A agência de notícias síria Sana informou que em decorrência das explosões muitas pessoas morreram e dezenas ficaram feridas. O ativista Maath al-Shami, que mora em Damasco, disse que os ataques começaram por volta das 3h. “Damasco tremeu. As explosões foram muito, muito fortes”, relatou, acrescentando que um dos ataques ocorreu perto da Montanha Qasioun, nos arredores da capital síria. Segundo ele, esse ataque teve como alvo posições militares das Guardas Republicanas, que protegem a cidade onde está o presidente Al-Assad.

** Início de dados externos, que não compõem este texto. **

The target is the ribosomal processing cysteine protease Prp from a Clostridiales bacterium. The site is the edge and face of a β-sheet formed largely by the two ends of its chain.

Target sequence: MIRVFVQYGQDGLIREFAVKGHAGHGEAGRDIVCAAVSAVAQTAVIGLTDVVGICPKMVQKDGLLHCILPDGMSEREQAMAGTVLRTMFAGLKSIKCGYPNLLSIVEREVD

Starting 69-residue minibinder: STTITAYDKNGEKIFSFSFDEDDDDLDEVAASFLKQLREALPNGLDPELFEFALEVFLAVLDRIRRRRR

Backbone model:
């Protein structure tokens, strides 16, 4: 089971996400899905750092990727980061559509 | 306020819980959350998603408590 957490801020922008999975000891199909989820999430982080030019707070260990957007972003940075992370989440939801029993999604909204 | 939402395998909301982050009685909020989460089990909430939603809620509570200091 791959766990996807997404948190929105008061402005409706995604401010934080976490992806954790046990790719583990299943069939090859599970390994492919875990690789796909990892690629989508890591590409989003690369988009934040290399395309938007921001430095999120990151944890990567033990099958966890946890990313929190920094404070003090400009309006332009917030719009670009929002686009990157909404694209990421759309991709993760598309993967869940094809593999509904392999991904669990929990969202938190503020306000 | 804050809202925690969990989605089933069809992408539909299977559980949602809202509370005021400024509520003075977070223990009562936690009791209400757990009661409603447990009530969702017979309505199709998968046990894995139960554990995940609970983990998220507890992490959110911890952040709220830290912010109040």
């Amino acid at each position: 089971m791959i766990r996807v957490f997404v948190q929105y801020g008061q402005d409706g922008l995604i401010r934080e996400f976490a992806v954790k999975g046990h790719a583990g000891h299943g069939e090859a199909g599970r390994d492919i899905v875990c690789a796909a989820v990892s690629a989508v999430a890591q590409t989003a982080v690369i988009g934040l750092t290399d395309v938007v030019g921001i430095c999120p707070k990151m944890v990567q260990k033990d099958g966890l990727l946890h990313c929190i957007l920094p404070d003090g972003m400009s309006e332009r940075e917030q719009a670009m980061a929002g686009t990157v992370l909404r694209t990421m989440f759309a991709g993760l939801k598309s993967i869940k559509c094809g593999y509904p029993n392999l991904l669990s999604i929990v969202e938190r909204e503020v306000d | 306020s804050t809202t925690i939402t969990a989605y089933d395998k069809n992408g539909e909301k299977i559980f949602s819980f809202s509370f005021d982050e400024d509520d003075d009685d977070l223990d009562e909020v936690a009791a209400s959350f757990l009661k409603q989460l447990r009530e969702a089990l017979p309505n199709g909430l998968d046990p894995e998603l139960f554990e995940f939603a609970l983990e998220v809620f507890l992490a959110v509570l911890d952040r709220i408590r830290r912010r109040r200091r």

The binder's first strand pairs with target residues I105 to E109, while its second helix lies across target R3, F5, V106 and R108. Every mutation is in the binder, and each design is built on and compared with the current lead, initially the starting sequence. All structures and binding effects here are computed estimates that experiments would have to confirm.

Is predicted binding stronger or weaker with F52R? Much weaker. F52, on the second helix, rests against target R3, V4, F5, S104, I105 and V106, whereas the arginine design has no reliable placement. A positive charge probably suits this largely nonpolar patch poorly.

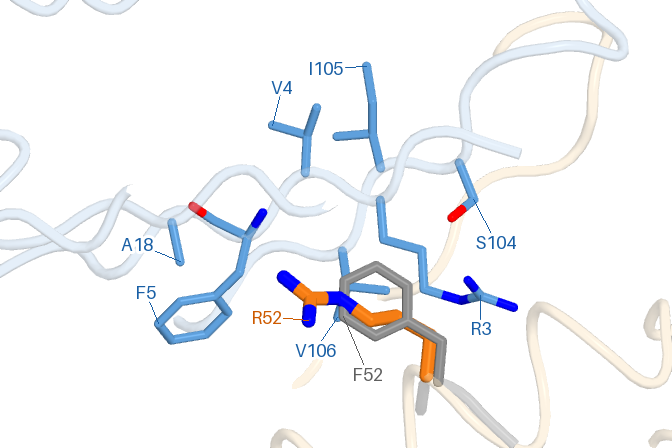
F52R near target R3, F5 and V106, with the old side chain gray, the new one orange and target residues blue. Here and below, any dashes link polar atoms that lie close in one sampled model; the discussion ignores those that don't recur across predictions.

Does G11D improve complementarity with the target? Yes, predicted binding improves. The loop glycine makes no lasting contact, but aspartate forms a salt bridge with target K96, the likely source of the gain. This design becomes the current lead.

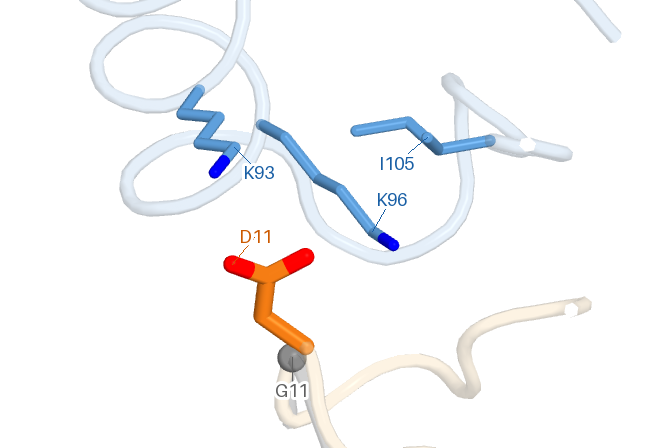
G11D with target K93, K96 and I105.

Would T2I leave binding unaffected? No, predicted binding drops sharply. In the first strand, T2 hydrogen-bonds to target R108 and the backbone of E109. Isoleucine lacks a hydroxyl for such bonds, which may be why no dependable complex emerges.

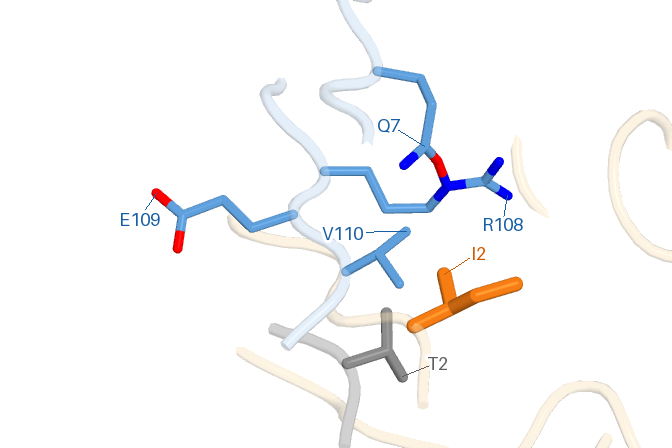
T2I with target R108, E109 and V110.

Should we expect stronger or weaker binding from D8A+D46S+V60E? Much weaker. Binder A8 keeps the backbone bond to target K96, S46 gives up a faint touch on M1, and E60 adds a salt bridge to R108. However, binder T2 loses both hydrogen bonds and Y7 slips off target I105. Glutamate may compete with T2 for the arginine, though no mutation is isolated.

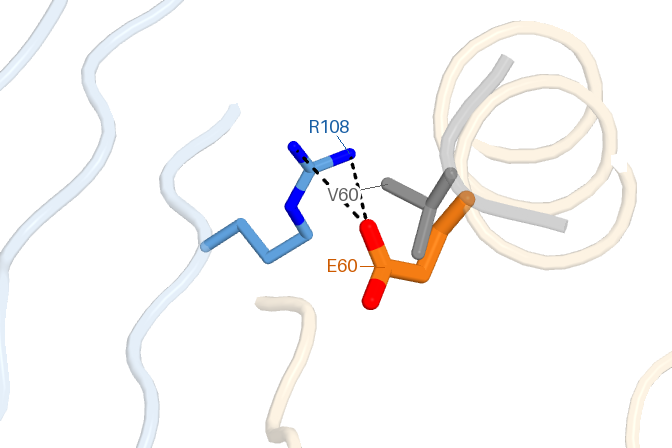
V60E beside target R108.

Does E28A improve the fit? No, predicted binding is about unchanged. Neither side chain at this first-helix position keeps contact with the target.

Mohammed Saeed, outro ativista que vive no subúrbio de Douma, perto de Damasco, disse que “as explosões foram tão fortes que a terra tremeu abaixo de nós”. Segundo ele, o cheiro de queimado do ataque aéreo podia ser sentido a quilômetros de distância.
TENSÃO O Ministério de Relações Exteriores da Síria condenou os ataques, afirmando que foram uma “flagrante agressão israelense com o objetivo de dar apoio militar direto a grupos terroristas” que lutam contra o governo. A Síria se refere aos rebeldes que tentam derrubar Assad como “terroristas”. Em cartas enviadas à Organização das Nações Unidas (ONU) e ao Conselho de Segurança da organização, o ministério informou que os ataques de Israel mataram e feriram várias pessoas e “causaram grande destruição”. O governo sírio afirmou ontem que o ataque israelense torna a situação regional mais perigosa e abre a porta para todas as opções. “A comunidade internacional deve saber que a situação complexa na região se tornou mais perigosa após essa agressão”, disse o ministro da Informação, Omran al-Zohbi. Ontem mesmo, a Síria posicionou baterias de mísseis em direção a Israel.
Embora o governo tente usar os ataques para manchar a imagem dos rebeldes, ligando-os a Israel, eles representam um dilema para o regime de Assad. Se não responder aos ataques, pode parecer fraco e abrir as portas para que tais ações se tornem comuns. Mas uma retaliação militar contra Israel pode trazer o país e seu poderoso Exército para o conflito. Ontem, Israel instalou duas baterias de seu sistema de defesa, conhecido como Domo de Ferro, no Norte do país, região cujo espaço aéreo foi fechado para voos civis por tempo indeterminado.